#### Input for this task
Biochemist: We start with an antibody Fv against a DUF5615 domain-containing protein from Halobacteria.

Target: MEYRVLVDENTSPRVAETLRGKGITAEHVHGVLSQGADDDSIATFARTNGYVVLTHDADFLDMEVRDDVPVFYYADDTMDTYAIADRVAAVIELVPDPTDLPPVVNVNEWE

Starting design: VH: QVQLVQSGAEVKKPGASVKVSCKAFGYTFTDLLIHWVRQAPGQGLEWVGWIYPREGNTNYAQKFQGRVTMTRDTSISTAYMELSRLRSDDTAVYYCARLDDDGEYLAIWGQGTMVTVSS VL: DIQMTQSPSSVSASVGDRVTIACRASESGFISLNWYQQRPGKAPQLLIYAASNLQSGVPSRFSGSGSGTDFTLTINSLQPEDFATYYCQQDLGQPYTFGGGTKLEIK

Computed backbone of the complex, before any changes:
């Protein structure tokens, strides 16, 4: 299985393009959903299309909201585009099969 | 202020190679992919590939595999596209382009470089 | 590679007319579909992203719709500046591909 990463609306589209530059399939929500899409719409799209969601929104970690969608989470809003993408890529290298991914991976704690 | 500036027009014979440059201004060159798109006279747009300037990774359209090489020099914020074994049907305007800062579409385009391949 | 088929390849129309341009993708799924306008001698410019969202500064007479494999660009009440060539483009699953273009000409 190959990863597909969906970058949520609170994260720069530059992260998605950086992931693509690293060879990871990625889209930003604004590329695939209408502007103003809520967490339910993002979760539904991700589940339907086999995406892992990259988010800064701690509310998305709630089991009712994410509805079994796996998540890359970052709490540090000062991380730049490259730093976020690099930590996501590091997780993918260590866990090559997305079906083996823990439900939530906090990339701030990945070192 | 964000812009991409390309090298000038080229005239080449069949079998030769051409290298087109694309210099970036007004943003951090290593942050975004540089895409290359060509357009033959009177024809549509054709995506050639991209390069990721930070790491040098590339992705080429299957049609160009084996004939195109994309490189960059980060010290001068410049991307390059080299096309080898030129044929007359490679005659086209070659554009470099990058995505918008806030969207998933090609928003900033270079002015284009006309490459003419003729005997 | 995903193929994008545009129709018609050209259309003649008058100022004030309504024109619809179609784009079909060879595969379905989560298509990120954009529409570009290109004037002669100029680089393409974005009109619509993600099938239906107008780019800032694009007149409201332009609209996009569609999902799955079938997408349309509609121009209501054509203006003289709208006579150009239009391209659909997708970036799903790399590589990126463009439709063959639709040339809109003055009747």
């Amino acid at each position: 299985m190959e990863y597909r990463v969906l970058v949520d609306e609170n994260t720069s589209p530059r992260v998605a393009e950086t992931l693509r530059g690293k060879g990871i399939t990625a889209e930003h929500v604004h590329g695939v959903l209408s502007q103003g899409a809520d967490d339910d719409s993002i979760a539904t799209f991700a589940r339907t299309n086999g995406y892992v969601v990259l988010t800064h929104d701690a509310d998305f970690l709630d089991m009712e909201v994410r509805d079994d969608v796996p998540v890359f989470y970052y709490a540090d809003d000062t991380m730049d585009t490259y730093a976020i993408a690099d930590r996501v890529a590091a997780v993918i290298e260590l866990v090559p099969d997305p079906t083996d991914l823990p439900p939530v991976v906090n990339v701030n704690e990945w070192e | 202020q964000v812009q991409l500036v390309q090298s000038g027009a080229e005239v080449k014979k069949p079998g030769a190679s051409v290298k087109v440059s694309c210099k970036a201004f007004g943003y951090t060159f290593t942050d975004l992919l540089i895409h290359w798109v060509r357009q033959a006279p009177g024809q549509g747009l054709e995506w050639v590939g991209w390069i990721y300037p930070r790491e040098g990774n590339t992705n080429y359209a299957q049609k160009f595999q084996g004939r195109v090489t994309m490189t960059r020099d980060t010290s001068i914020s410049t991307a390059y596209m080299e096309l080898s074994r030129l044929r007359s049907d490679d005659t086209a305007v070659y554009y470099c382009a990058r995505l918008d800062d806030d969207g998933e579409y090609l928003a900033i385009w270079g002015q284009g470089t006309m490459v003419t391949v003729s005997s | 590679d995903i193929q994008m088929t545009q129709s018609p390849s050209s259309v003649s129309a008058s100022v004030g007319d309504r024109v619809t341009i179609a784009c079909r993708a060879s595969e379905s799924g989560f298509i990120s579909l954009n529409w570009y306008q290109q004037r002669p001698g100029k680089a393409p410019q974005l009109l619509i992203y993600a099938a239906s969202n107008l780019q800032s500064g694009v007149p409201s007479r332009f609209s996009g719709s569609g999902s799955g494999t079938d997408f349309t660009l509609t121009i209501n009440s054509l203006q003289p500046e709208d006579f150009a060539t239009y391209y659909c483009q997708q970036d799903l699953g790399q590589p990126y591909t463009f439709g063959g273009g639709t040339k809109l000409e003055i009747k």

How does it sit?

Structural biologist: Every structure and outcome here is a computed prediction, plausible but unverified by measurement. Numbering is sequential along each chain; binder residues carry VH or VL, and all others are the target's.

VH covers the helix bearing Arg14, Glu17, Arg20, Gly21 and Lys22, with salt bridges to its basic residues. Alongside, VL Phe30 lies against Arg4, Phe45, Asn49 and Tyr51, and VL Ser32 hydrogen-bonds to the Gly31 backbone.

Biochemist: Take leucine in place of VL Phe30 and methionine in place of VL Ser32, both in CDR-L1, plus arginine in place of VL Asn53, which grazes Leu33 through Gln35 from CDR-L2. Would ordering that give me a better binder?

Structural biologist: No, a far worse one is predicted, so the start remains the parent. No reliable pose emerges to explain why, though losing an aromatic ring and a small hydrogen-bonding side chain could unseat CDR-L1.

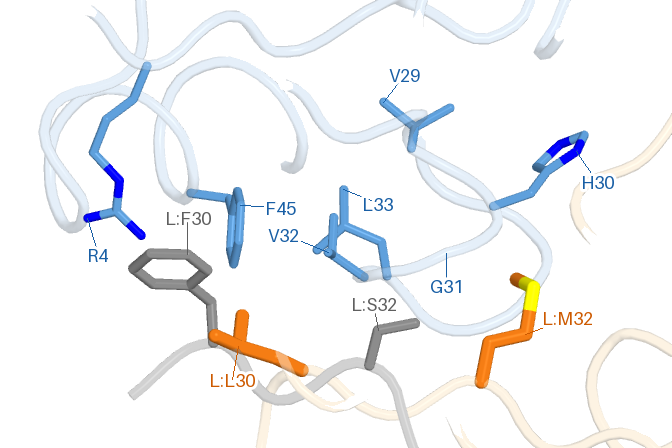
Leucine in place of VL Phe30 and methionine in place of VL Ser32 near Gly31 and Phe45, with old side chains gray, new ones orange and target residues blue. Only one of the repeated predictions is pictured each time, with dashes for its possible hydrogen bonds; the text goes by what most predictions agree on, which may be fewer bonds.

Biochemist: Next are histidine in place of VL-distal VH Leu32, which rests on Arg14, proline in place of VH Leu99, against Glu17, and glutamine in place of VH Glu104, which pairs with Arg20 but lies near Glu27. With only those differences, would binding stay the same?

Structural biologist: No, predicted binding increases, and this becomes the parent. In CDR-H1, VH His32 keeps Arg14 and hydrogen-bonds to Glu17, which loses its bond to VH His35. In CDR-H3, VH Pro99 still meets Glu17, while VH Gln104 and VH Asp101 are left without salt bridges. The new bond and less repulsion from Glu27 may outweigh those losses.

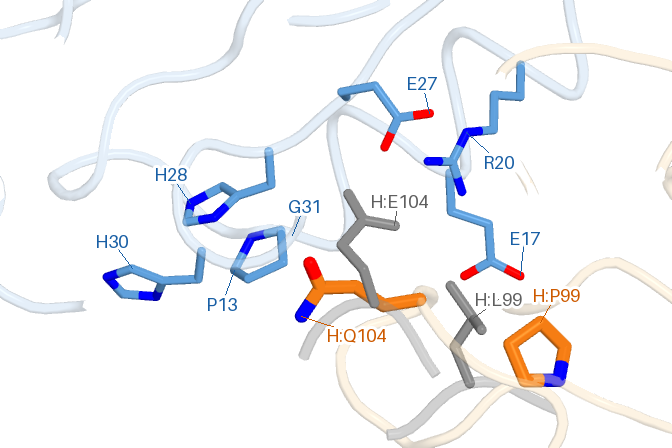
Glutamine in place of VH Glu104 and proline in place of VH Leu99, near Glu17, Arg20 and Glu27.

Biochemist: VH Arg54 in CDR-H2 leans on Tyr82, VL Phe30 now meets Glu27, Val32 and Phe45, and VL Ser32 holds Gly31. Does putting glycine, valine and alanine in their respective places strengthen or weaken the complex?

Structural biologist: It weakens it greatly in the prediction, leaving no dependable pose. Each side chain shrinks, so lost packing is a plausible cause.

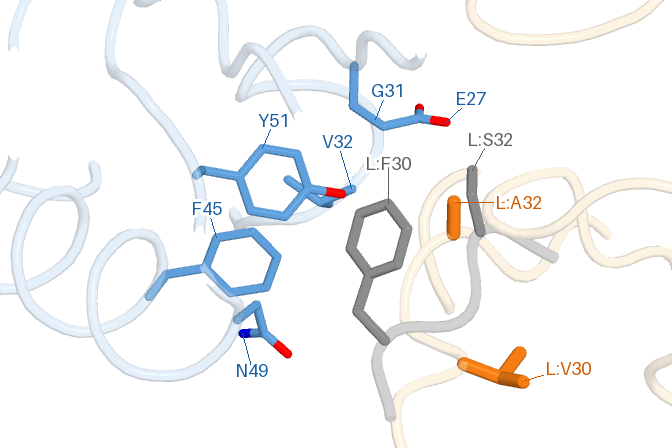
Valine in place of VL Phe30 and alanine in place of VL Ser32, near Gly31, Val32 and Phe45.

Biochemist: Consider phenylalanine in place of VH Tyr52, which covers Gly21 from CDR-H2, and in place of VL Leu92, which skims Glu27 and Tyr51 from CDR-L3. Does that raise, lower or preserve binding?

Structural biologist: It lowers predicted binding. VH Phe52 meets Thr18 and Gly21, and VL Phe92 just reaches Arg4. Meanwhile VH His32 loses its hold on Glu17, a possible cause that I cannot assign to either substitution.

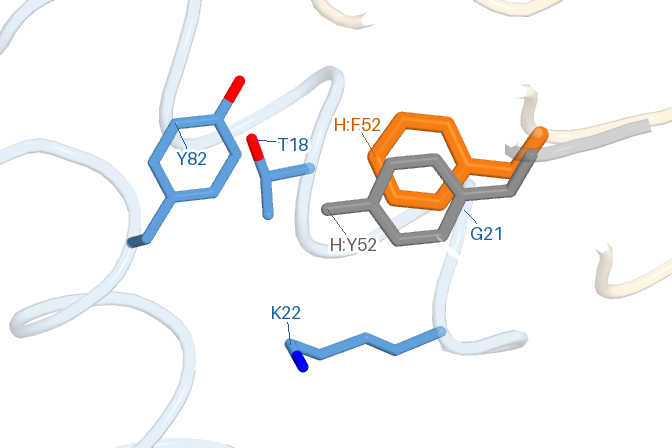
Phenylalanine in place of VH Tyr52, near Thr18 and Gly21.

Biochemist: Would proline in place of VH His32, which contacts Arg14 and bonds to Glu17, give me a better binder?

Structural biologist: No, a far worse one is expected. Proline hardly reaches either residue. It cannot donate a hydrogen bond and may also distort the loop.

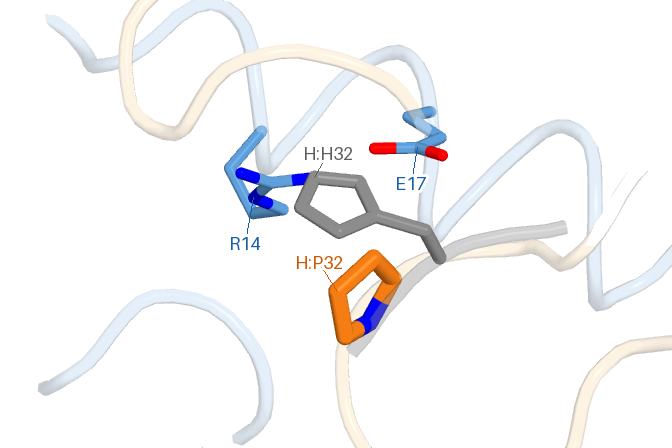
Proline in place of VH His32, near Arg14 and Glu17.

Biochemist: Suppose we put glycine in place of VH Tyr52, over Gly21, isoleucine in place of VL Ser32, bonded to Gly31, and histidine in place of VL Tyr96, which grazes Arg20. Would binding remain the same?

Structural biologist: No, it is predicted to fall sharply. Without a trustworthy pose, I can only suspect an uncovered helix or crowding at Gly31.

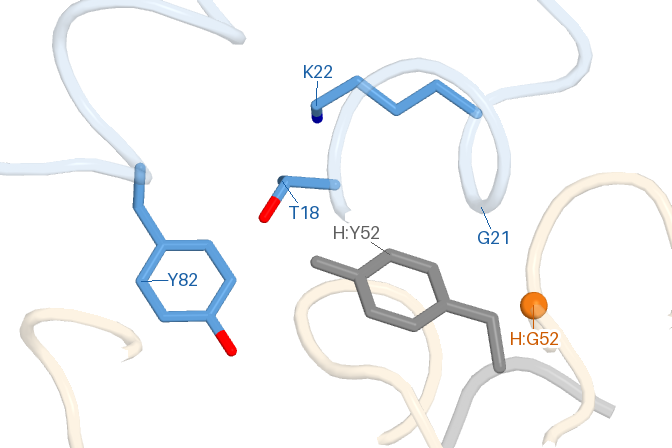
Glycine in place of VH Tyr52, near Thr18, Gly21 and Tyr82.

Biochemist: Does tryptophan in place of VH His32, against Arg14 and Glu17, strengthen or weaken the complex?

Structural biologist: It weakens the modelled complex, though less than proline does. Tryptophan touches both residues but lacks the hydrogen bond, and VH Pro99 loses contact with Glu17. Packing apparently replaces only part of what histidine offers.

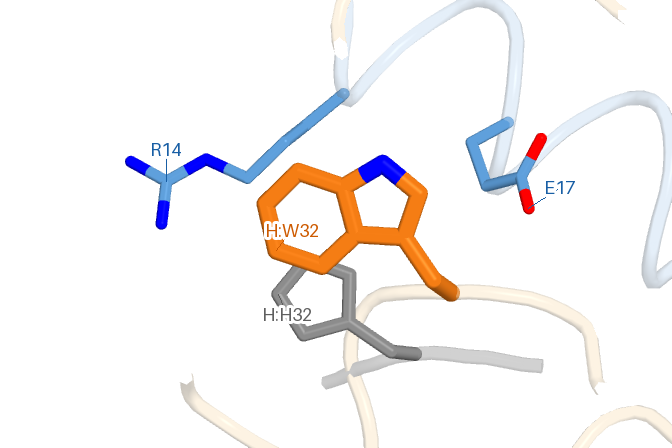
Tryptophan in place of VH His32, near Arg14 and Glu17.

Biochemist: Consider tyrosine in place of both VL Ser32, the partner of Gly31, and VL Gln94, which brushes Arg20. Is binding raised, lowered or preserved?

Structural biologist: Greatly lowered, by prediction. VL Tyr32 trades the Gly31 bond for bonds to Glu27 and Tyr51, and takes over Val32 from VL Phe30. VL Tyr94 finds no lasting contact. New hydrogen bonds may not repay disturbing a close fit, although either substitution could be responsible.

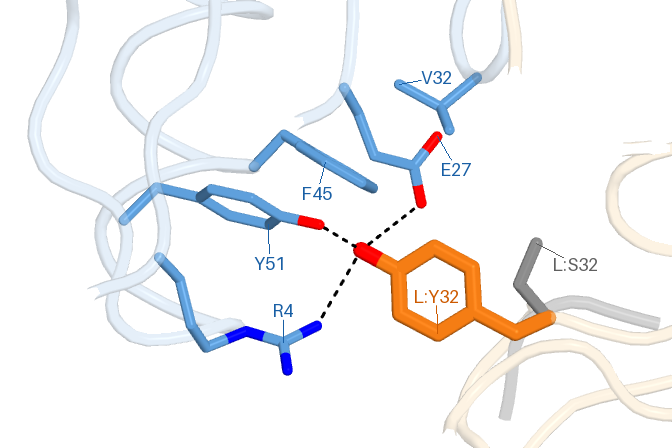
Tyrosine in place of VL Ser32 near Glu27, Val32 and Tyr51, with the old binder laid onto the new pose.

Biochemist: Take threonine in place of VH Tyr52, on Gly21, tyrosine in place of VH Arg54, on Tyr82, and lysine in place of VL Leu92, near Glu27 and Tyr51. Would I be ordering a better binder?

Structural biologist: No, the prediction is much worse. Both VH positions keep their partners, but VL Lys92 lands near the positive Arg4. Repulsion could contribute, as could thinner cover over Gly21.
########
◆ **What needs to be done**: Starting at the first line of the data above, please restate word for word every line up to and including the one that holds "Computed backbone of", and add nothing else.

◆ **Answer section**:
Biochemist: We start with an antibody Fv against a DUF5615 domain-containing protein from Halobacteria.

Target: MEYRVLVDENTSPRVAETLRGKGITAEHVHGVLSQGADDDSIATFARTNGYVVLTHDADFLDMEVRDDVPVFYYADDTMDTYAIADRVAAVIELVPDPTDLPPVVNVNEWE

Starting design: VH: QVQLVQSGAEVKKPGASVKVSCKAFGYTFTDLLIHWVRQAPGQGLEWVGWIYPREGNTNYAQKFQGRVTMTRDTSISTAYMELSRLRSDDTAVYYCARLDDDGEYLAIWGQGTMVTVSS VL: DIQMTQSPSSVSASVGDRVTIACRASESGFISLNWYQQRPGKAPQLLIYAASNLQSGVPSRFSGSGSGTDFTLTINSLQPEDFATYYCQQDLGQPYTFGGGTKLEIK

Computed backbone of the complex, before any changes:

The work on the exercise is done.